### EXERCISE GOAL
Within the entries below, find every line that has the string "helix", then copy it.

### RECORDS PROVIDED
+-------+
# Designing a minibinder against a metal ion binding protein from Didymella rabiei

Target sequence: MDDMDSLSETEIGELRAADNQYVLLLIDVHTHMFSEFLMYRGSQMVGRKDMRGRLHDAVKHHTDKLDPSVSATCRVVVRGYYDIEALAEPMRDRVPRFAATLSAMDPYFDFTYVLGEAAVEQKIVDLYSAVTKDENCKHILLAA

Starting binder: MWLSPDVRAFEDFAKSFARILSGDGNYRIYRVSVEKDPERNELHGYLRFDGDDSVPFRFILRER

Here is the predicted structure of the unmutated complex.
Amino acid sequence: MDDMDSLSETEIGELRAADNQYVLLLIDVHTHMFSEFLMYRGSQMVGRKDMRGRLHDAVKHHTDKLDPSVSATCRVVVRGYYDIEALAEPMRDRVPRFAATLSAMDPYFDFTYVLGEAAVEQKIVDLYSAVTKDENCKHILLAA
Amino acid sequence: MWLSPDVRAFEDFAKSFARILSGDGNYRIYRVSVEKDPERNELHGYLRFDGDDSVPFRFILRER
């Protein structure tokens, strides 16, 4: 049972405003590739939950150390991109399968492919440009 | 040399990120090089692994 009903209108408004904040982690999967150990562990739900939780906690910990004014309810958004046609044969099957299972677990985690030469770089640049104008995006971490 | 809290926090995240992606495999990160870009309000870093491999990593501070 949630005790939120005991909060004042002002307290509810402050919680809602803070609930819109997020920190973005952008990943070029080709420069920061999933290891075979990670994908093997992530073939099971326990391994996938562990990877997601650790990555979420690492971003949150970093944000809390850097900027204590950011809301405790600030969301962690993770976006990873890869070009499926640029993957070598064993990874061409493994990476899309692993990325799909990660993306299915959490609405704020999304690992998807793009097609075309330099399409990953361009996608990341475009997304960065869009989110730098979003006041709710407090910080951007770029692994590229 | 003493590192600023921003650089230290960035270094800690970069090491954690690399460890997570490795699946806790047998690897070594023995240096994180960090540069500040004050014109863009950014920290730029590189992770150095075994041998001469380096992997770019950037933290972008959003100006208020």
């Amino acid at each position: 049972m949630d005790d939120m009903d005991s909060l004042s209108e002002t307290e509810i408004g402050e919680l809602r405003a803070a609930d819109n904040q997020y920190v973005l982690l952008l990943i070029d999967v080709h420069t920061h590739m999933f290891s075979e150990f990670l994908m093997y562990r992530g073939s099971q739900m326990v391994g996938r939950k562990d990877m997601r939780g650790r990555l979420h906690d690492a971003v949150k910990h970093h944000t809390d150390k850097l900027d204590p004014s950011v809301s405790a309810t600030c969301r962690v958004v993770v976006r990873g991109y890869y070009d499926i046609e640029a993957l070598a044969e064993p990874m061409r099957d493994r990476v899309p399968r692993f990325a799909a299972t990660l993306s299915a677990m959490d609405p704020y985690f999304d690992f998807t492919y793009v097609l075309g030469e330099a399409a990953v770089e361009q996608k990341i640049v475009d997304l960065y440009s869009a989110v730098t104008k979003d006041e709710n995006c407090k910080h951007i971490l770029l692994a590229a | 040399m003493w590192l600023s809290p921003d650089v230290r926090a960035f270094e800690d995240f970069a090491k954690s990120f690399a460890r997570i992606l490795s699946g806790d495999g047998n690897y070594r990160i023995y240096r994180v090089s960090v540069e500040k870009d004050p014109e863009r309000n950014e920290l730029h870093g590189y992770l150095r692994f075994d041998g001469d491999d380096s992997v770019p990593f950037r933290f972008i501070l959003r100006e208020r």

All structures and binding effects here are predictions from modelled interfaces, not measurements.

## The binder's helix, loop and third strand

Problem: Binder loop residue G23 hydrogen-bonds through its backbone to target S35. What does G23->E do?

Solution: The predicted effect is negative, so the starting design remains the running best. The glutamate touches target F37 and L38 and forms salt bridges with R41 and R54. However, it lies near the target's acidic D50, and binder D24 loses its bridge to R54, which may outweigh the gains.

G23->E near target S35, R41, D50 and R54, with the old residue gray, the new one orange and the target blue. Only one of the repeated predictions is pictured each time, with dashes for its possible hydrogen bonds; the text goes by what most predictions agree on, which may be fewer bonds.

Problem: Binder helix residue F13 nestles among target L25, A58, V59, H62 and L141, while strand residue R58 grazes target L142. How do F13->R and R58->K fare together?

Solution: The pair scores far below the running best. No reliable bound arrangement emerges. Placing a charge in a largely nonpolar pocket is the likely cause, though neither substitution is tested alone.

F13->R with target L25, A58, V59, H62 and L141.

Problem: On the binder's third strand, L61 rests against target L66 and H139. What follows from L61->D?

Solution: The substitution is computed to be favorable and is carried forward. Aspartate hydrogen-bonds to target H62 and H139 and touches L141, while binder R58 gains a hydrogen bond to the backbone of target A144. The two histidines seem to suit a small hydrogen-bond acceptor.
+-------+
### ANSWER SPACE
## The binder's helix, loop and third strand
Problem: Binder helix residue F13 nestles among target L25, A58, V59, H62 and L141, while strand residue R58 grazes target L142. How do F13->R and R58->K fare together?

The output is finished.